((
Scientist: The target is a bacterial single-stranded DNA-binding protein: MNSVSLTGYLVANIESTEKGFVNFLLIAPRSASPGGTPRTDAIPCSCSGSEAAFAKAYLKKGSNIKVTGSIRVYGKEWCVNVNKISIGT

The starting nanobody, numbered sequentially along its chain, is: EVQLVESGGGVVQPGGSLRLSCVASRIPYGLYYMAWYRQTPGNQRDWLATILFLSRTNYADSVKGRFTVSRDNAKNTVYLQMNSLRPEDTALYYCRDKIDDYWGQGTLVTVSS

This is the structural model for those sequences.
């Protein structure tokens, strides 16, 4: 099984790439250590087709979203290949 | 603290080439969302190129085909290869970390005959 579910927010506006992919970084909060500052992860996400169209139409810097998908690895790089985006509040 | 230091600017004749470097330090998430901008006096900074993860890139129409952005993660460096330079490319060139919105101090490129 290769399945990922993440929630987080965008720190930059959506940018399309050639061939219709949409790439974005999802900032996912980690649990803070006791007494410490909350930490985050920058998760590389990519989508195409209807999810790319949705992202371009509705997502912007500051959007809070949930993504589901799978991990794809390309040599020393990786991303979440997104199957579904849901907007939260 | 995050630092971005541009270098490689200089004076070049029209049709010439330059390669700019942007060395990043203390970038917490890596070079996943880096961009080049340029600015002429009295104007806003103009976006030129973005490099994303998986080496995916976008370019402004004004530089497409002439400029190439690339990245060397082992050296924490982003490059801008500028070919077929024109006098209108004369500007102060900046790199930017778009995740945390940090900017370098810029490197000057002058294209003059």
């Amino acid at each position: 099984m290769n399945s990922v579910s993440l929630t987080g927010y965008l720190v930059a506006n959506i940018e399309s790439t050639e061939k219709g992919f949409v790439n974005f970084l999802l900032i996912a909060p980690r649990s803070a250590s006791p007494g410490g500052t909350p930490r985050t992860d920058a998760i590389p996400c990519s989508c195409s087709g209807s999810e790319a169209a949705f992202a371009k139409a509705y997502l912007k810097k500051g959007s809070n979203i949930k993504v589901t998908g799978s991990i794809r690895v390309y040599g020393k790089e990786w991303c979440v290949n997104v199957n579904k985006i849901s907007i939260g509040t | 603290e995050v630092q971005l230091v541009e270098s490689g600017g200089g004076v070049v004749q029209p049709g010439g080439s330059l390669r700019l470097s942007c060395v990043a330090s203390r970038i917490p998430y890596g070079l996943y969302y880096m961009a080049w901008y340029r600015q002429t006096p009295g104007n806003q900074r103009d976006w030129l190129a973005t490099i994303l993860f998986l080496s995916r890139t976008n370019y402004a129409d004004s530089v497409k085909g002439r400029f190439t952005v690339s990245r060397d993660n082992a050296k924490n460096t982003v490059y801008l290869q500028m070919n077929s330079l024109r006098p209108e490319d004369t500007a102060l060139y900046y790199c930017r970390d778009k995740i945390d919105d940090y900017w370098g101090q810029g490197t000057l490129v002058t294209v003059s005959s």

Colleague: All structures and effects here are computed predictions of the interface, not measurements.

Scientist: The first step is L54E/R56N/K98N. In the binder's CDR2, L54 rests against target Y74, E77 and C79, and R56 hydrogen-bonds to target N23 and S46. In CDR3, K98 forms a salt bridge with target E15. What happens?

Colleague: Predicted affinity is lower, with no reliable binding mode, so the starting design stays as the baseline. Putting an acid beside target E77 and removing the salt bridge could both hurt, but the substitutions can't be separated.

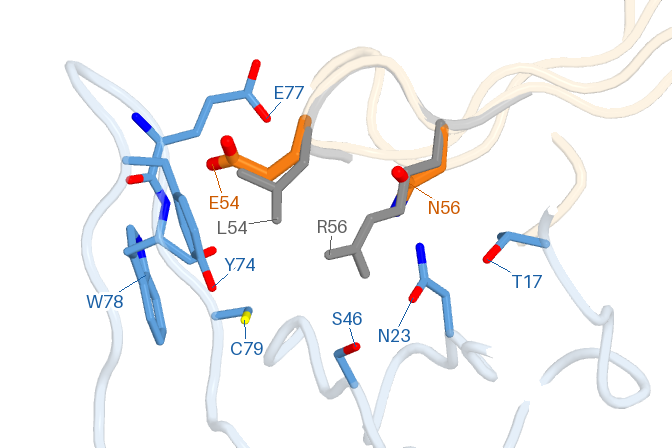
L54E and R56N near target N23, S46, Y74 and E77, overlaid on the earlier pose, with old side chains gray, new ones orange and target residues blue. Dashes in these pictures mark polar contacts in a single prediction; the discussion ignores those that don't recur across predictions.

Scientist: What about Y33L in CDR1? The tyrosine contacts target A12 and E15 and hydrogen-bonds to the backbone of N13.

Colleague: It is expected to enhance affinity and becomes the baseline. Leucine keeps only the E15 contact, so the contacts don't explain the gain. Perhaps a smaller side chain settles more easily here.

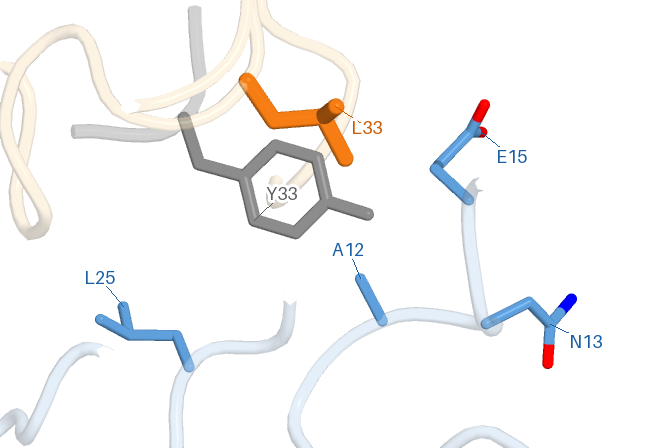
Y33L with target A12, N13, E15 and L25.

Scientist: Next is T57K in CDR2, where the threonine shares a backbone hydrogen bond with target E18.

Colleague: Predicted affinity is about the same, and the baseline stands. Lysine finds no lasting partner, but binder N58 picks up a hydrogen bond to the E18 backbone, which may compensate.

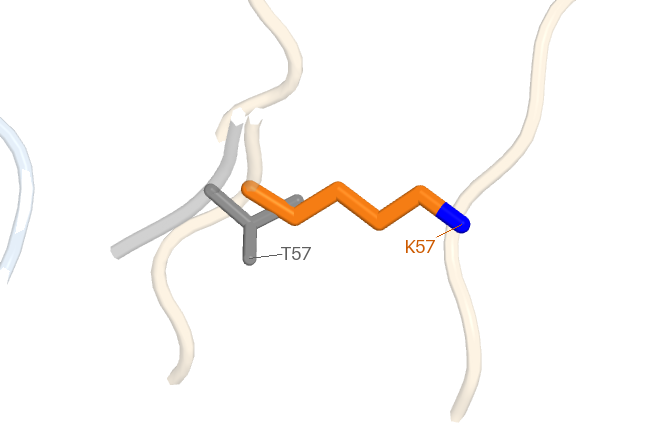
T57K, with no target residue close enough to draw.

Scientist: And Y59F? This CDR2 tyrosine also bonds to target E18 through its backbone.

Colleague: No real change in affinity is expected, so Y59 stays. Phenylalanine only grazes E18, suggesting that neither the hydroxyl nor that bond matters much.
))
Task statement:
Go through the data above and copy each line in which "This" appears.

Solved problem:
This is the structural model for those sequences.
Scientist: And Y59F? This CDR2 tyrosine also bonds to target E18 through its backbone.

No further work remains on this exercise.